START DATA FOR THIS TASK

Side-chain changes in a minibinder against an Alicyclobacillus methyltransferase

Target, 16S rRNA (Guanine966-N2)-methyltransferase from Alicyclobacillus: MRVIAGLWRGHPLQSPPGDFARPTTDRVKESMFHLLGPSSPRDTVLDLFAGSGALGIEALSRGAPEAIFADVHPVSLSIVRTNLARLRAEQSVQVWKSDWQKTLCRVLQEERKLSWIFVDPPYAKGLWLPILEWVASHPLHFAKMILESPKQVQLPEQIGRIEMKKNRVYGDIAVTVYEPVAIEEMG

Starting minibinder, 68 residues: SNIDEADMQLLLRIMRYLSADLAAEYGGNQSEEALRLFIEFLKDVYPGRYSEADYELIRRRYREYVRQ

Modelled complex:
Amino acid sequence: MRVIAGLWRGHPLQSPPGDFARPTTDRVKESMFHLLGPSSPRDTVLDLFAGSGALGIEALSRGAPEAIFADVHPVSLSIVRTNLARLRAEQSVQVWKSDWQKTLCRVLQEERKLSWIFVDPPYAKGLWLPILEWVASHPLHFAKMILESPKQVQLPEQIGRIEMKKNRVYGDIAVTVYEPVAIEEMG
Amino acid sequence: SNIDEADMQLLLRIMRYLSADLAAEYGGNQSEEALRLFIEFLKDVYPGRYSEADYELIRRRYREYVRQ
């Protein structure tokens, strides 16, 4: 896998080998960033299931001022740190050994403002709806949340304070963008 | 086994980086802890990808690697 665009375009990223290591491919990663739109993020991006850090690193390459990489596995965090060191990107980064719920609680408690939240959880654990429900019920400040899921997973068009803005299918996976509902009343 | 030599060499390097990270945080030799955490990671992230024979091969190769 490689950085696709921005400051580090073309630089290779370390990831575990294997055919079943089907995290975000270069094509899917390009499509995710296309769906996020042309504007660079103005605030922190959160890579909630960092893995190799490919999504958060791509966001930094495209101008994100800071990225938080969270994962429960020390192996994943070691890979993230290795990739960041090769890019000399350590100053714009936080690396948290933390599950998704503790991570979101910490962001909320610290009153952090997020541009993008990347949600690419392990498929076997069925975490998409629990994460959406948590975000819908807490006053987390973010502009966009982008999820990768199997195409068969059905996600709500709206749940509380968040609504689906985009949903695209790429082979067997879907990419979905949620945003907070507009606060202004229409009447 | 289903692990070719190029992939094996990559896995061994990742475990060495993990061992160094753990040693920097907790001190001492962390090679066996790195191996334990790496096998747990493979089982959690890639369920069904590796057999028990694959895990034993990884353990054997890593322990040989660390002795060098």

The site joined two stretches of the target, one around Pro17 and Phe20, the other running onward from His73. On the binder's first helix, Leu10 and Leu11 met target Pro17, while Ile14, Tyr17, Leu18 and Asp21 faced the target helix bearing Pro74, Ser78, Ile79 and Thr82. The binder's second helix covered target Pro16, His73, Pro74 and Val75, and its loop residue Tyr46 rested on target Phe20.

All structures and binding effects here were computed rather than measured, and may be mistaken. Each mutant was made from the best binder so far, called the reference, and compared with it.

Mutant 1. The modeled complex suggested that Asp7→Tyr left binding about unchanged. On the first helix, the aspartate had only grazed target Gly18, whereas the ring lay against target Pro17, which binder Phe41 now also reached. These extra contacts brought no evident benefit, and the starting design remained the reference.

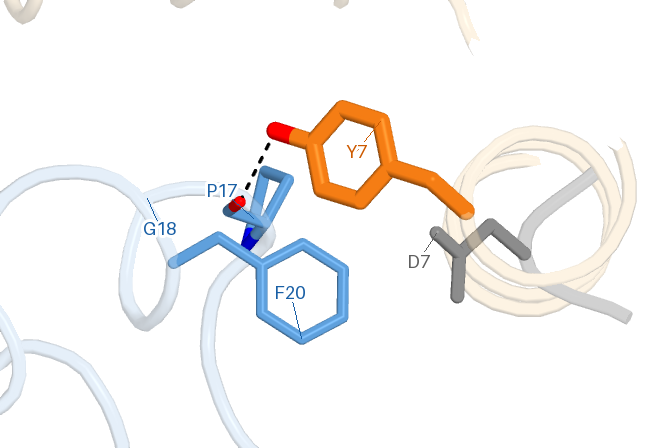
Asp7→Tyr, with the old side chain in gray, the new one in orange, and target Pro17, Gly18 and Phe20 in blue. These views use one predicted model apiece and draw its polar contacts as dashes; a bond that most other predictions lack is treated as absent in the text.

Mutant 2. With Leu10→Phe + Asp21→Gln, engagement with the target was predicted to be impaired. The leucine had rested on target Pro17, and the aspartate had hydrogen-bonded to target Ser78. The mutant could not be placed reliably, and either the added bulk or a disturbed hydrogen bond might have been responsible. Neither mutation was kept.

END DATA FOR THIS TASK

Give back each line above verbatim, dropping every picture.

-- SOLVED EXERCISE --
Side-chain changes in a minibinder against an Alicyclobacillus methyltransferase

Target, 16S rRNA (Guanine966-N2)-methyltransferase from Alicyclobacillus: MRVIAGLWRGHPLQSPPGDFARPTTDRVKESMFHLLGPSSPRDTVLDLFAGSGALGIEALSRGAPEAIFADVHPVSLSIVRTNLARLRAEQSVQVWKSDWQKTLCRVLQEERKLSWIFVDPPYAKGLWLPILEWVASHPLHFAKMILESPKQVQLPEQIGRIEMKKNRVYGDIAVTVYEPVAIEEMG

Starting minibinder, 68 residues: SNIDEADMQLLLRIMRYLSADLAAEYGGNQSEEALRLFIEFLKDVYPGRYSEADYELIRRRYREYVRQ

Modelled complex:
Amino acid sequence: MRVIAGLWRGHPLQSPPGDFARPTTDRVKESMFHLLGPSSPRDTVLDLFAGSGALGIEALSRGAPEAIFADVHPVSLSIVRTNLARLRAEQSVQVWKSDWQKTLCRVLQEERKLSWIFVDPPYAKGLWLPILEWVASHPLHFAKMILESPKQVQLPEQIGRIEMKKNRVYGDIAVTVYEPVAIEEMG
Amino acid sequence: SNIDEADMQLLLRIMRYLSADLAAEYGGNQSEEALRLFIEFLKDVYPGRYSEADYELIRRRYREYVRQ
């Protein structure tokens, strides 16, 4: 896998080998960033299931001022740190050994403002709806949340304070963008 | 086994980086802890990808690697 665009375009990223290591491919990663739109993020991006850090690193390459990489596995965090060191990107980064719920609680408690939240959880654990429900019920400040899921997973068009803005299918996976509902009343 | 030599060499390097990270945080030799955490990671992230024979091969190769 490689950085696709921005400051580090073309630089290779370390990831575990294997055919079943089907995290975000270069094509899917390009499509995710296309769906996020042309504007660079103005605030922190959160890579909630960092893995190799490919999504958060791509966001930094495209101008994100800071990225938080969270994962429960020390192996994943070691890979993230290795990739960041090769890019000399350590100053714009936080690396948290933390599950998704503790991570979101910490962001909320610290009153952090997020541009993008990347949600690419392990498929076997069925975490998409629990994460959406948590975000819908807490006053987390973010502009966009982008999820990768199997195409068969059905996600709500709206749940509380968040609504689906985009949903695209790429082979067997879907990419979905949620945003907070507009606060202004229409009447 | 289903692990070719190029992939094996990559896995061994990742475990060495993990061992160094753990040693920097907790001190001492962390090679066996790195191996334990790496096998747990493979089982959690890639369920069904590796057999028990694959895990034993990884353990054997890593322990040989660390002795060098």

The site joined two stretches of the target, one around Pro17 and Phe20, the other running onward from His73. On the binder's first helix, Leu10 and Leu11 met target Pro17, while Ile14, Tyr17, Leu18 and Asp21 faced the target helix bearing Pro74, Ser78, Ile79 and Thr82. The binder's second helix covered target Pro16, His73, Pro74 and Val75, and its loop residue Tyr46 rested on target Phe20.

All structures and binding effects here were computed rather than measured, and may be mistaken. Each mutant was made from the best binder so far, called the reference, and compared with it.

Mutant 1. The modeled complex suggested that Asp7→Tyr left binding about unchanged. On the first helix, the aspartate had only grazed target Gly18, whereas the ring lay against target Pro17, which binder Phe41 now also reached. These extra contacts brought no evident benefit, and the starting design remained the reference.

Asp7→Tyr, with the old side chain in gray, the new one in orange, and target Pro17, Gly18 and Phe20 in blue. These views use one predicted model apiece and draw its polar contacts as dashes; a bond that most other predictions lack is treated as absent in the text.

Mutant 2. With Leu10→Phe + Asp21→Gln, engagement with the target was predicted to be impaired. The leucine had rested on target Pro17, and the aspartate had hydrogen-bonded to target Ser78. The mutant could not be placed reliably, and either the added bulk or a disturbed hydrogen bond might have been responsible. Neither mutation was kept.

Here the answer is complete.